So I think it’s, um, it’s been really fulfilling to see that. The ecosystem evolve over the years. And, and I, and I stuck with it. You know, a lot of my peers are CMOs now or running, uh, agencies. And then I went to try a set out to build a product, to do all this and scale it. So it’s, it’s been a great trip.

It’s a hard one though, right? Definitely. It’s like, oh, you need, you need another tool, right? You need one tool to keep all your other tools in check, you know, and prove proven that what you’re doing, you know, early days of being a marketer, you, you make a new logo as a, as a head of marketing and you’re a genius.

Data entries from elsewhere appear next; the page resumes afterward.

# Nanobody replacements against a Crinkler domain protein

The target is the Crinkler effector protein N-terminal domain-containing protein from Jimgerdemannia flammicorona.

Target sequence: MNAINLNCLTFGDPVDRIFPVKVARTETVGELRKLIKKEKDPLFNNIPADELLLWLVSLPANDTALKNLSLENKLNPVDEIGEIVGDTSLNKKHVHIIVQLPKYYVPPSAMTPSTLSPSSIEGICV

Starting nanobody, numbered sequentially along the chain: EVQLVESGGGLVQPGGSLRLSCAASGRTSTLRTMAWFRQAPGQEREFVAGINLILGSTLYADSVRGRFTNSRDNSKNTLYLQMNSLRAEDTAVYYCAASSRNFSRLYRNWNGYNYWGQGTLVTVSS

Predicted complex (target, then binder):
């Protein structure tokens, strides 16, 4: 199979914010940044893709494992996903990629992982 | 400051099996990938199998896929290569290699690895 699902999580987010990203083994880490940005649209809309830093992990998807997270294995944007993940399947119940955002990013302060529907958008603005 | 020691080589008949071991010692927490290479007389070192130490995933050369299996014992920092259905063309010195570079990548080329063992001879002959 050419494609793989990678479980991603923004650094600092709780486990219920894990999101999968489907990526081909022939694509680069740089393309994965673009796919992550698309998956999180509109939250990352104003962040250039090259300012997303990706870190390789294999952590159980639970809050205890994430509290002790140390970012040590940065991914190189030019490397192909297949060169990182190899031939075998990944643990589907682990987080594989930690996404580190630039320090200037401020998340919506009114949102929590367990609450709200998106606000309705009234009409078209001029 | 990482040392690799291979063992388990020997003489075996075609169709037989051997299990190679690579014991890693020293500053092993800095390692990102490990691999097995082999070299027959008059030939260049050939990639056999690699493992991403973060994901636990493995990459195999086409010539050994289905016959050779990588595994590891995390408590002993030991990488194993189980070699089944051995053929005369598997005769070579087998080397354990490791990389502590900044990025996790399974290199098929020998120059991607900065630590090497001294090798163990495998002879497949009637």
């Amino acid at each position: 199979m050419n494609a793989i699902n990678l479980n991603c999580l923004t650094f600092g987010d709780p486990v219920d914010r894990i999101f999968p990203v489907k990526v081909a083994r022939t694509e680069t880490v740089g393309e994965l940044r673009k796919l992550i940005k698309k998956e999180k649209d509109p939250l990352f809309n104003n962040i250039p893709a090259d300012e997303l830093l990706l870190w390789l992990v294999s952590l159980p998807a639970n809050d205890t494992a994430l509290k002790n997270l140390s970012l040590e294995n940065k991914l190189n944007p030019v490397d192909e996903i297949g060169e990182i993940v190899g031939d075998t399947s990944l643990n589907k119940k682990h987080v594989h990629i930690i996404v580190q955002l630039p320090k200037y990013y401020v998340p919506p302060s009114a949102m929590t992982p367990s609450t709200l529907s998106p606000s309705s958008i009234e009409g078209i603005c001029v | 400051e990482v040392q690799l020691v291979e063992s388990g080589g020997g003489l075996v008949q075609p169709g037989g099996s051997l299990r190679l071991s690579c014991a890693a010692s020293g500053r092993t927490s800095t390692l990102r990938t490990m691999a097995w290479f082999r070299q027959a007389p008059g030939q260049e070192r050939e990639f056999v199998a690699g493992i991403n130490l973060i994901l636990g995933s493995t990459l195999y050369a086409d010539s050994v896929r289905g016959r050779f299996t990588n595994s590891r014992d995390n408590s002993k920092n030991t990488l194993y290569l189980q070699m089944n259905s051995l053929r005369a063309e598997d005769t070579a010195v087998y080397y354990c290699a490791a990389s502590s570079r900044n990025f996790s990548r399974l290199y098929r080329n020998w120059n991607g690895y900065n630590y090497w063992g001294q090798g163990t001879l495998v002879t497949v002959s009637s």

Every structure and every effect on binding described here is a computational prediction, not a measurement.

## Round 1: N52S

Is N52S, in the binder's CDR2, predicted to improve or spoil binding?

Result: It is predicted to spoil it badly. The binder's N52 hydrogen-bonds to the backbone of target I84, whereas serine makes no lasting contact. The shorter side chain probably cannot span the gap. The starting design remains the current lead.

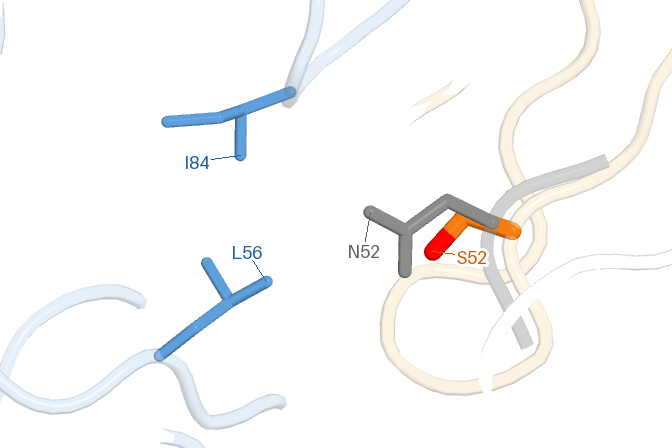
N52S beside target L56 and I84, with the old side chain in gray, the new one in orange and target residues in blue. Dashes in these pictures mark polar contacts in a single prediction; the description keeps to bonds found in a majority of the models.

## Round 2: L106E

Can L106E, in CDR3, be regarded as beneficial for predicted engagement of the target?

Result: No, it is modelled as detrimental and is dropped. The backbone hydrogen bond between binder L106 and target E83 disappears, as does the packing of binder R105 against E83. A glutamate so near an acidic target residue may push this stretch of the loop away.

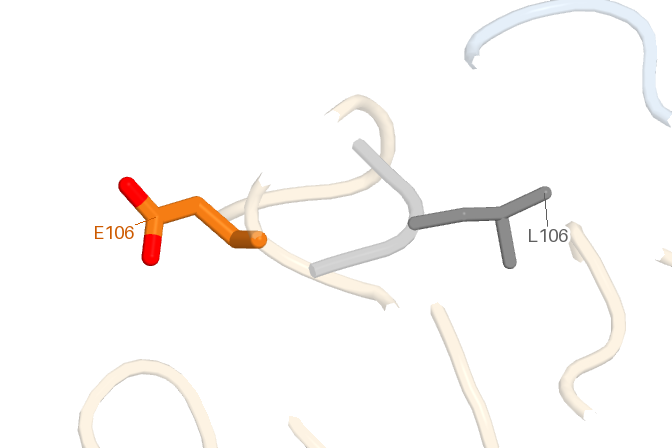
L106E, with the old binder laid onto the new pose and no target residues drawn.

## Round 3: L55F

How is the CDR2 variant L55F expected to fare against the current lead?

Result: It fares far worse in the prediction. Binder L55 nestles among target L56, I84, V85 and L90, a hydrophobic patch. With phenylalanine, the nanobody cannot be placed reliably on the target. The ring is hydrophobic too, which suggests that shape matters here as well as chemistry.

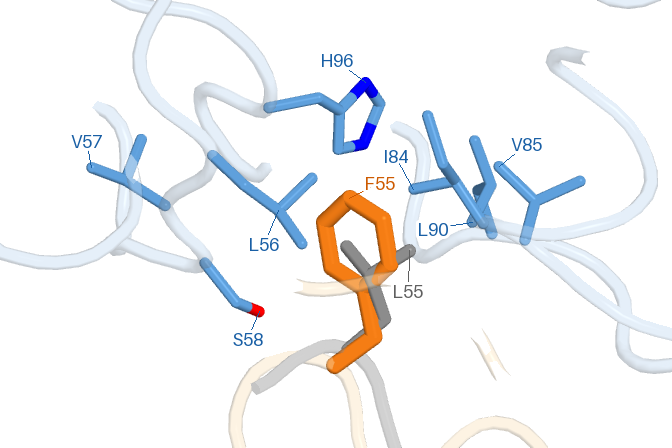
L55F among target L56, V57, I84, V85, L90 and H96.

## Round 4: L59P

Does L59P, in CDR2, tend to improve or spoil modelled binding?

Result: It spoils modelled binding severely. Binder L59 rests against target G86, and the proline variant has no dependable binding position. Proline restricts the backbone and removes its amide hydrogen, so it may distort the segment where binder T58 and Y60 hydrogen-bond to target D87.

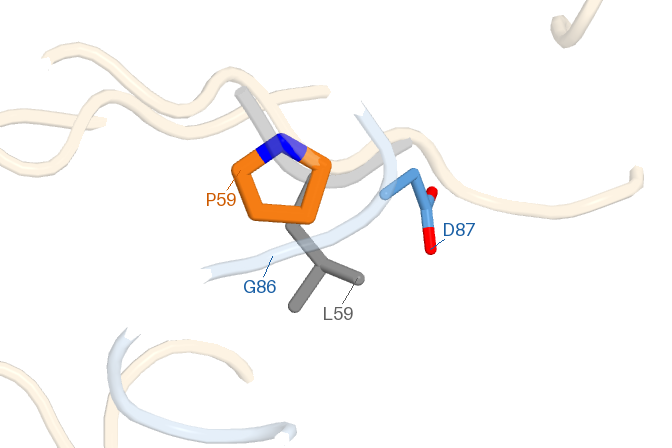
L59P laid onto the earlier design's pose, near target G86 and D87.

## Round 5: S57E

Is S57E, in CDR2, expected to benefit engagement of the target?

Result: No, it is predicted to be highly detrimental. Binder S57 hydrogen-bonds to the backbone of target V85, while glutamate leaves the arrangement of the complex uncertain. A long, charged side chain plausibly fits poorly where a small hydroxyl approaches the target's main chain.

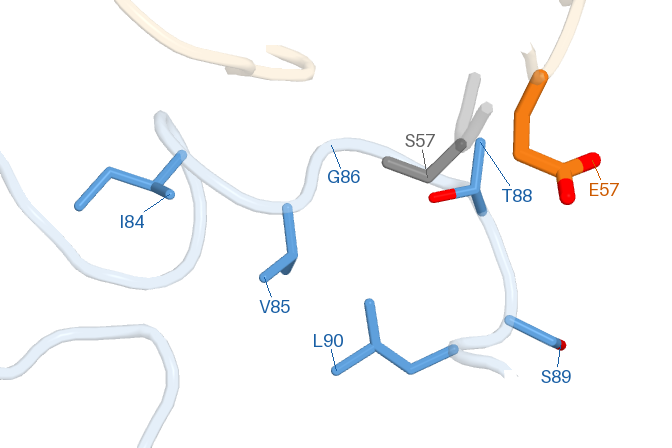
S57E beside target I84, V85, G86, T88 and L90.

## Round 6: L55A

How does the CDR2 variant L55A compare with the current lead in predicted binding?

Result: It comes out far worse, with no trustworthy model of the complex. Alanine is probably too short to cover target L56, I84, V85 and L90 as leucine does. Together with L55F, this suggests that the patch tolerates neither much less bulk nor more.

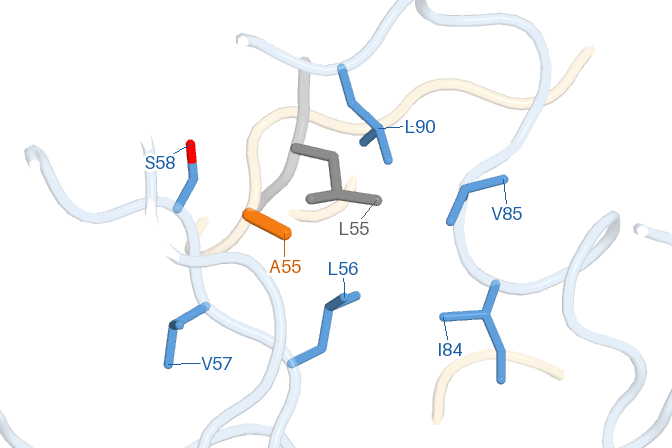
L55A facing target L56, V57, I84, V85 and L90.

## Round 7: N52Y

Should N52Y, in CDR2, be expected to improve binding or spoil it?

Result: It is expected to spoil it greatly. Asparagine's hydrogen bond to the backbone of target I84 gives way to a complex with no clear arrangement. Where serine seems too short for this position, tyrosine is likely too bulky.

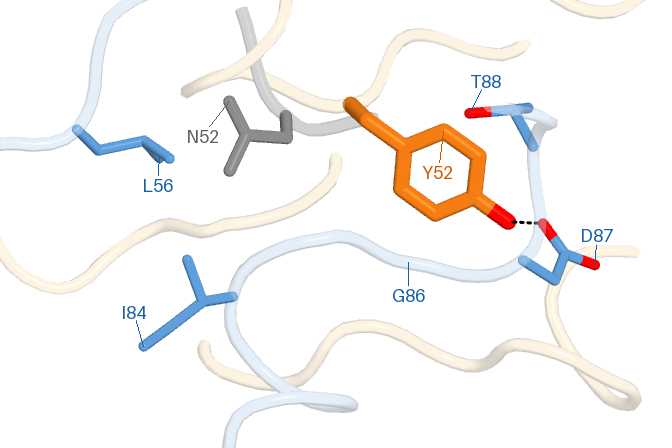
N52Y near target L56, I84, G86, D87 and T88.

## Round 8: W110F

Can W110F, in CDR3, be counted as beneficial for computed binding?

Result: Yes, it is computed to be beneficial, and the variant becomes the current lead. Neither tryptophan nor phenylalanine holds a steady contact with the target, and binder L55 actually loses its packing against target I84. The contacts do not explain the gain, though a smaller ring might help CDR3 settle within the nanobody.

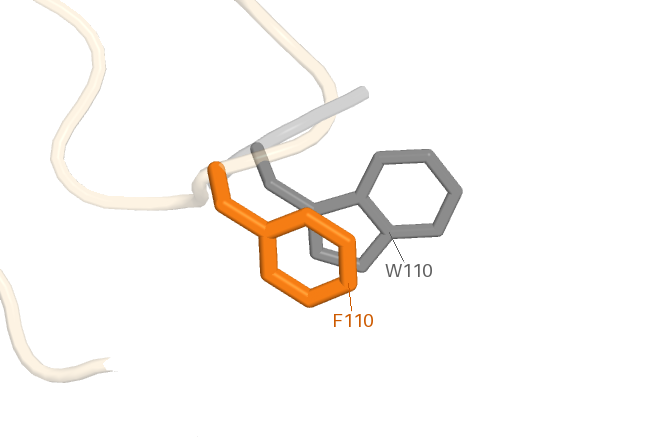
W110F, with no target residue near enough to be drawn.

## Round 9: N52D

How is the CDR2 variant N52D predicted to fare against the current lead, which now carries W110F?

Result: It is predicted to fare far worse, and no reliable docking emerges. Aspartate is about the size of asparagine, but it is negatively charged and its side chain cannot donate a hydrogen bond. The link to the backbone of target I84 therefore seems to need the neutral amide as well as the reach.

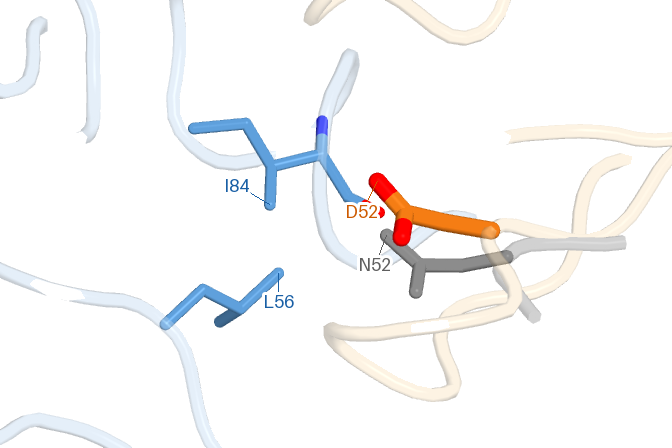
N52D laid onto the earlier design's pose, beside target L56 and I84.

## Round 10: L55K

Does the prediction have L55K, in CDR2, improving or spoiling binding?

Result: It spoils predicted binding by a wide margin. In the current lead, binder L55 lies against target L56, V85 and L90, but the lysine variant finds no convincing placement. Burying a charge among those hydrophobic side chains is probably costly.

You know, you roll out a new brand. Now you’re, you’re really being asked to be a lot more accountable in the boardroom. We gave you a million dollars. How much did you get back from the investing in these tools and these campaigns and being able to prove ROI is becoming really paramount and key to, uh, keeping your job these days with all the turnover and marketing.

Yeah, totally, totally agree. Totally. It’s just a critical component of like staying in the space. Yeah, you bring up the term marketing and it’s one that I’ve had in my titles before, too. So I remember those days, I even that we’re dating ourselves a little bit. I even remember it for those who don’t know, this is the UTM codes that we’re all familiar with for URLs.

I know what the U stands for workers. It was the predecessor to Google analytics urchin. Right. So long time ago, urchin, right? Yeah. Virgin. Yep. So, uh, so yeah, so Nick, uh, so, you know, based on your history, both personally now with clients, customers of, of CaliberMind, you know, when you think about, um, like if you were to talk to one of our listeners, who’s in a marketing ops role, who’s being asked to be this data hero, right.

Um, Yeah. How would you kind of guide them to start thinking about how to structure even approaching reporting and analytics for, for marketing in general, maybe full revenue sort of life cycle.

Yeah, that’s, it’s a loaded question because there’s so many places to start. Uh, and uh, oftentimes you come into a situation where your predecessors have built something and that you’re trying to rebuild, and there’s a lot of change management involved. So first of all, I’d, I’d try to gauge where the organization is from a maturity stage.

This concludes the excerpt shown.